Dr. E. Arthur "Art" Bettis of the University of Iowa's Department of Geoscience will outline the processes that formed the landscape of the Mississippi River valley during the last glacial period and over the past 10,000 years. Bettis will also discuss why bottomland restoration scenarios should incorporate existing information about the valley’s geomorphology to develop cost-effective projects and best management practices.
His teaching and research focus on landscape evolution during the past 2 million years. He pursues interests in the long-term behavior of eolian, fluvial and glacial systems and the impact of human activities on the landscape. His recent research involves the Homo erectus peopling and occupation of island Southeast Asia, stratigraphic and sedimentological studies of Midcontinet U.S. loess depositional systems, and the application of alluvial lithostratigraphy in stream management and restoration.
Molly Schlumbohm, a graduate student at the Tallgrass Prairie Center, will present "Maximizing Biomass Production of Prairie Vegetation as an Alternative Energy Source." Schlumbohm studied four treatments to determine the best mixture of prairie vegetation to maximize the production of biomass on marginal farmland. This biomass can be used as an alternative energy source to coal. Refreshments will be provided.
Carl Kurtz will discuss his native seed production process including seasonal management of the production site, harvesting method, machinery required, yield in pounds/acre and species diversity, bagging process, seed analysis and marketing strategy. Kurtz is a multi-talented naturalist and farmer who does freelance writing, photography, teaching, lecturing, tallgrass prairie reconstruction and produces native prairie seed. He is probably best known for his photography with photos appearing nationwide in more than 50 publications and is the author of Iowa’s Wild Places and A Practical Guide to Prairie Reconstruction.
Dr. Rick Lampe, professor of biology at Buena Vista University, will present "Student Field Trips to South Africa: Optimal Learning Experiences in an Exotic Environment," a composite discussion of historical, cultural and biological education gained from multiple field trips with Buena Vista students to South Africa. Student field trip participants have opportunities to experience the rich history and culture of South Africa as well as observing and studying the unique ecosystems and wildlife of that portion of the exotic African continent. Refreshments will be provided.

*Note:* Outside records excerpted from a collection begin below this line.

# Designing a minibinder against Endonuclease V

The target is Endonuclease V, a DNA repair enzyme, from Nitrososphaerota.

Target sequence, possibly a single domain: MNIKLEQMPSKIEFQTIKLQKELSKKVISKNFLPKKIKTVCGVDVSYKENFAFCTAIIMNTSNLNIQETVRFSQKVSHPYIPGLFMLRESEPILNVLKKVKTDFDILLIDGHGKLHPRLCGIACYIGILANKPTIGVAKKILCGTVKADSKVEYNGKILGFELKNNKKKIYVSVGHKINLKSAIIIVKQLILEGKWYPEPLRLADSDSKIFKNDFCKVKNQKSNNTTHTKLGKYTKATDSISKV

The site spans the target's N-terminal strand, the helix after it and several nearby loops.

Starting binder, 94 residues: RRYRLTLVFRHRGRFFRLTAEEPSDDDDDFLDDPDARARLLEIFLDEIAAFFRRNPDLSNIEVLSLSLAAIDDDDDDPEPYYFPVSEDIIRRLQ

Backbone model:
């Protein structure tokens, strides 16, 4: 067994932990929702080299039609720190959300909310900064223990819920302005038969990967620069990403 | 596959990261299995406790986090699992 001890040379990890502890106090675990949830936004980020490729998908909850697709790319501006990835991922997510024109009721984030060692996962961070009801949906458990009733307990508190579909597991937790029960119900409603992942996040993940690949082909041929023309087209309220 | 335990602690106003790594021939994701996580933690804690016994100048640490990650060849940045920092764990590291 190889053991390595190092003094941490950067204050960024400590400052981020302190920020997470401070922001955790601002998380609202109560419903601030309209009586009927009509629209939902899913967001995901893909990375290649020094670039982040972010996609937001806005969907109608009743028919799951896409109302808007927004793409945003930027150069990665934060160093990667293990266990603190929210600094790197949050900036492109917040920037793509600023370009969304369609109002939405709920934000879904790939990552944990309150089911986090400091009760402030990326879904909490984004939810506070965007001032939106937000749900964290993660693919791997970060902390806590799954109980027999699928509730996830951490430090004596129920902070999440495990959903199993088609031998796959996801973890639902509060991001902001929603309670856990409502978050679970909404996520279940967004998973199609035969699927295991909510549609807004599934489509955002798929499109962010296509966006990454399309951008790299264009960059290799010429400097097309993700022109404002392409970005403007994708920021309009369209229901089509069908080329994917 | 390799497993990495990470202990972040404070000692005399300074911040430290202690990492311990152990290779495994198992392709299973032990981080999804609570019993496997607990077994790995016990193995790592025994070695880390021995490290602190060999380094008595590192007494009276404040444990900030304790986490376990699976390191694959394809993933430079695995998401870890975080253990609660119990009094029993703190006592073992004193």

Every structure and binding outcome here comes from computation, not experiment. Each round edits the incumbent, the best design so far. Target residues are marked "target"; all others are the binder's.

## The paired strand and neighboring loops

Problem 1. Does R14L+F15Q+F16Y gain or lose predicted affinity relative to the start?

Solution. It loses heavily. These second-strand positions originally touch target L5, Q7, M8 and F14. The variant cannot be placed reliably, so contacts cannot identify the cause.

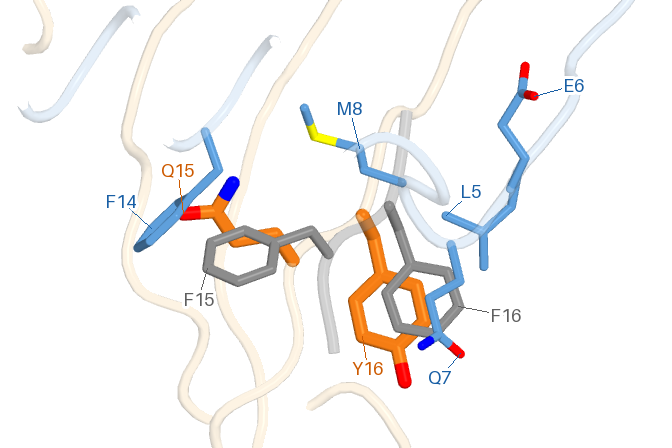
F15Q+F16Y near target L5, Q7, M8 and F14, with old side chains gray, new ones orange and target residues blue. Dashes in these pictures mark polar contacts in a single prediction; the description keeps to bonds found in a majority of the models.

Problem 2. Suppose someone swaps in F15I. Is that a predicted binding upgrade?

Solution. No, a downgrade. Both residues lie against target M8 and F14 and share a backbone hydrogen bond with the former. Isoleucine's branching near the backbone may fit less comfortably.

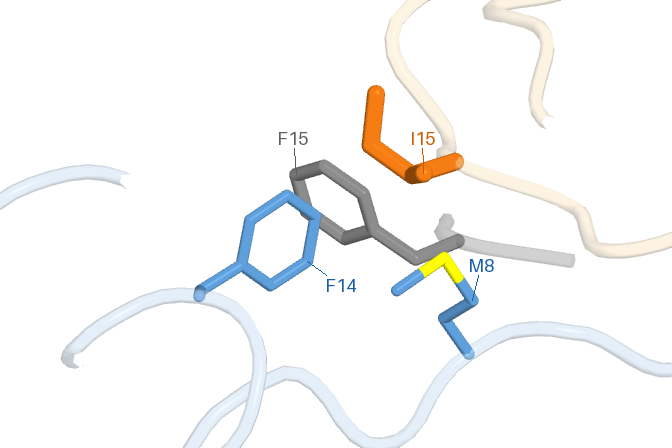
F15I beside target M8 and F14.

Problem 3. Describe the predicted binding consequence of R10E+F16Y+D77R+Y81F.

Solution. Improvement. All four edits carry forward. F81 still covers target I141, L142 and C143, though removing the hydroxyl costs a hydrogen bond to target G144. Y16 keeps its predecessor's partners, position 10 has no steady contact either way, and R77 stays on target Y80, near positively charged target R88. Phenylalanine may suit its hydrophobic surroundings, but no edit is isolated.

The Tallgrass Prairie Center will hold an open house to showcase the new renovation and building expansion. The Center is located on the western edge of campus, at 2412 W. 27th St., west of Hudson Road. This event is free and open to the public. Refreshments will be served.
The presentation "Geologic History of the Upper Mississippi River Valley and Bottomland Restoration Scenarios" by Art Bettis will be rescheduled. Daryl Smith, Director of the Tallgrass Prairie Center, will present "Forty-Seven Years of Prairie Recollections and Projects."